→ **Task directions**
Of the lines below, count those containing the word "design". Reply with the number alone.
[Opening Listed records section]
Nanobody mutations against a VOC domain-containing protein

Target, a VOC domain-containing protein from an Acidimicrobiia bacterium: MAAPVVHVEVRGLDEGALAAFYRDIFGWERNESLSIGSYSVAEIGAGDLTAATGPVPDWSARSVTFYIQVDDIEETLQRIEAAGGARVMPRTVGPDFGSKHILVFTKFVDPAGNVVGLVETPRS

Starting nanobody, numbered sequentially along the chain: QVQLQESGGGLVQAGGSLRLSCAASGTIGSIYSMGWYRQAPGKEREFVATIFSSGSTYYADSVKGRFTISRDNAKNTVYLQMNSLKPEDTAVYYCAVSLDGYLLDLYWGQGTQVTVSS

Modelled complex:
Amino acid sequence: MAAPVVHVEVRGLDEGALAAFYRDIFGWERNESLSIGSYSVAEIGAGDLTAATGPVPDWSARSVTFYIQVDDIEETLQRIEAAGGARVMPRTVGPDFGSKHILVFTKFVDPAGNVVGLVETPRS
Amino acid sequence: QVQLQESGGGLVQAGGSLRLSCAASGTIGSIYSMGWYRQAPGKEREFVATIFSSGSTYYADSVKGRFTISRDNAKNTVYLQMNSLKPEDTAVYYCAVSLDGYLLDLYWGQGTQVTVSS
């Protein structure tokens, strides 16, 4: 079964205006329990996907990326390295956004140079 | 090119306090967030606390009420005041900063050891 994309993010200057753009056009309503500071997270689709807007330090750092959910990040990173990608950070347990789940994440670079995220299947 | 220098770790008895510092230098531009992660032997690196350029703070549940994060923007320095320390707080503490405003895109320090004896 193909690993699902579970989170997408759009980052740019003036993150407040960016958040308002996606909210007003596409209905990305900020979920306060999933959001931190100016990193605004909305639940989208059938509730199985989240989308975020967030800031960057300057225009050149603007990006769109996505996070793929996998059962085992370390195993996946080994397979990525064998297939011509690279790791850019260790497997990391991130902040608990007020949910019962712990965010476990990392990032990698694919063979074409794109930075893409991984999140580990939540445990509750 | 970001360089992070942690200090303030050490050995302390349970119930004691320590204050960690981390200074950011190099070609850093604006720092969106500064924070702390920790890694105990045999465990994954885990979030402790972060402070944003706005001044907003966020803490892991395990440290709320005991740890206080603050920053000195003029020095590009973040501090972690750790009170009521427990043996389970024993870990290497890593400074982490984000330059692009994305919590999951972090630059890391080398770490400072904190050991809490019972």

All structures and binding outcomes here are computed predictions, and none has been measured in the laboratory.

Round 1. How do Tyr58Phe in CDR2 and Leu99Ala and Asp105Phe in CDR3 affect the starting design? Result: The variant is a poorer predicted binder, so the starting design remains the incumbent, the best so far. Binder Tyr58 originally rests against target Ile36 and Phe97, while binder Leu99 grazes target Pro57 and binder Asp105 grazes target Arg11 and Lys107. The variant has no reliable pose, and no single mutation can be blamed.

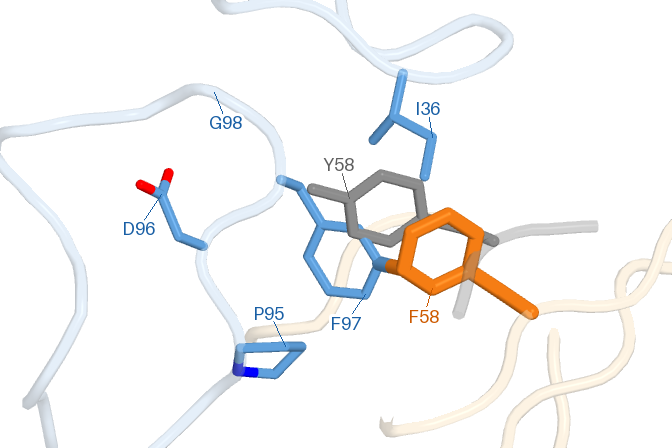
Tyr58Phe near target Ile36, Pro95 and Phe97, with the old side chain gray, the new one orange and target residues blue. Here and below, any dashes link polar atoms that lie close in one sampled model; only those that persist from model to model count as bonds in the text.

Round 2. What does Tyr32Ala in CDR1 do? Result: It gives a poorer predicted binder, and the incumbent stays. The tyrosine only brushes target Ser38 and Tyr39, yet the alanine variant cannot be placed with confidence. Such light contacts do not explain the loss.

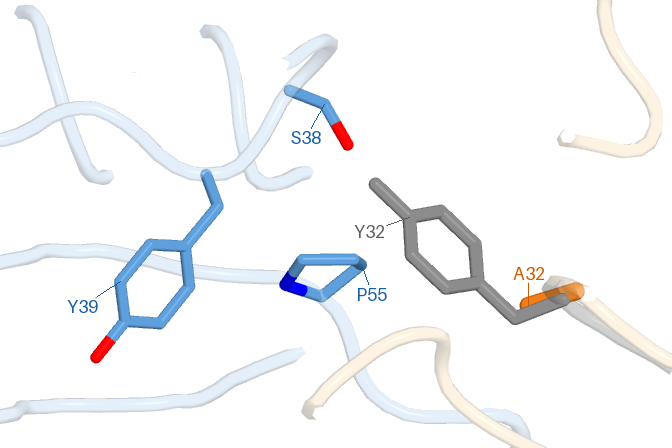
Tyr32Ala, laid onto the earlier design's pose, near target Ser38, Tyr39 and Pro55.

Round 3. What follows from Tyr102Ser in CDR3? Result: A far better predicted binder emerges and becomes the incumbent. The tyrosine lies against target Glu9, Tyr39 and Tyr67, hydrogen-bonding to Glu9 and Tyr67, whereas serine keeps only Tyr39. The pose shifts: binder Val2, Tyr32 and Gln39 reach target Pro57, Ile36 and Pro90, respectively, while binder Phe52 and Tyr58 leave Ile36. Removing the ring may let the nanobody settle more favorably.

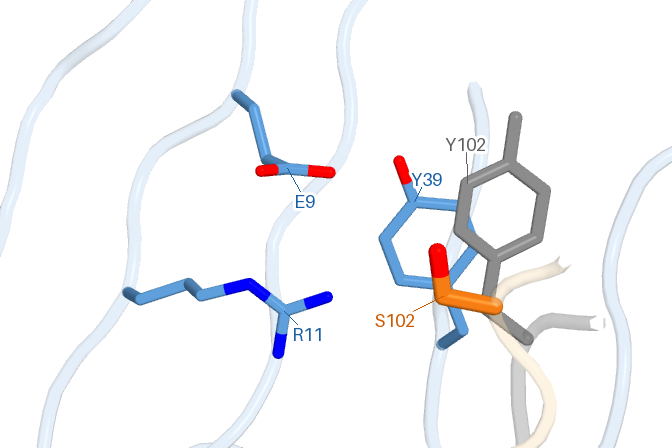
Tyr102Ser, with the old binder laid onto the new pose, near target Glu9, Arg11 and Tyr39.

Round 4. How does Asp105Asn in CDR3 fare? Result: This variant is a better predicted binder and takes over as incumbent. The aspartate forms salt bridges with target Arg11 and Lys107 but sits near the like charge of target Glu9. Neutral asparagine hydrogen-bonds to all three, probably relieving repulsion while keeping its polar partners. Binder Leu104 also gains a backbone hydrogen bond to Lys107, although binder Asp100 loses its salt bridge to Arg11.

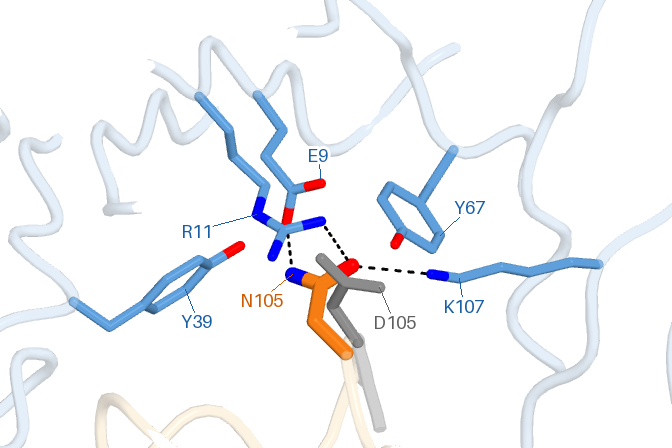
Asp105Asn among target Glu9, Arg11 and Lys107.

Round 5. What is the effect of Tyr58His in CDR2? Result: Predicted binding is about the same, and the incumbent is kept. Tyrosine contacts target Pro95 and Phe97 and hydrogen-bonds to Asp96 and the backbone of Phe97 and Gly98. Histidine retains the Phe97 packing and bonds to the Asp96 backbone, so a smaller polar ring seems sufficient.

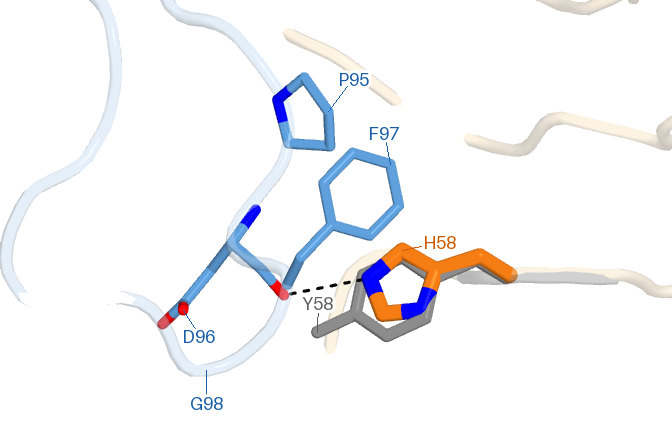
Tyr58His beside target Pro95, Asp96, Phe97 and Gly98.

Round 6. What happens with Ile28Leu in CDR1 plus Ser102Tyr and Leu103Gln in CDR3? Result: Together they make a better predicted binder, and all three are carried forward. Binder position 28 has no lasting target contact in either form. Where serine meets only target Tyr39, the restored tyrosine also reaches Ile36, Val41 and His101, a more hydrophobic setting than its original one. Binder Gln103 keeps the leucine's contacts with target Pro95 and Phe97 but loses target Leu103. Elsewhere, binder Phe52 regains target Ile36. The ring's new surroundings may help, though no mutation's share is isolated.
[Closing Listed records section]
→ **Answer area**
2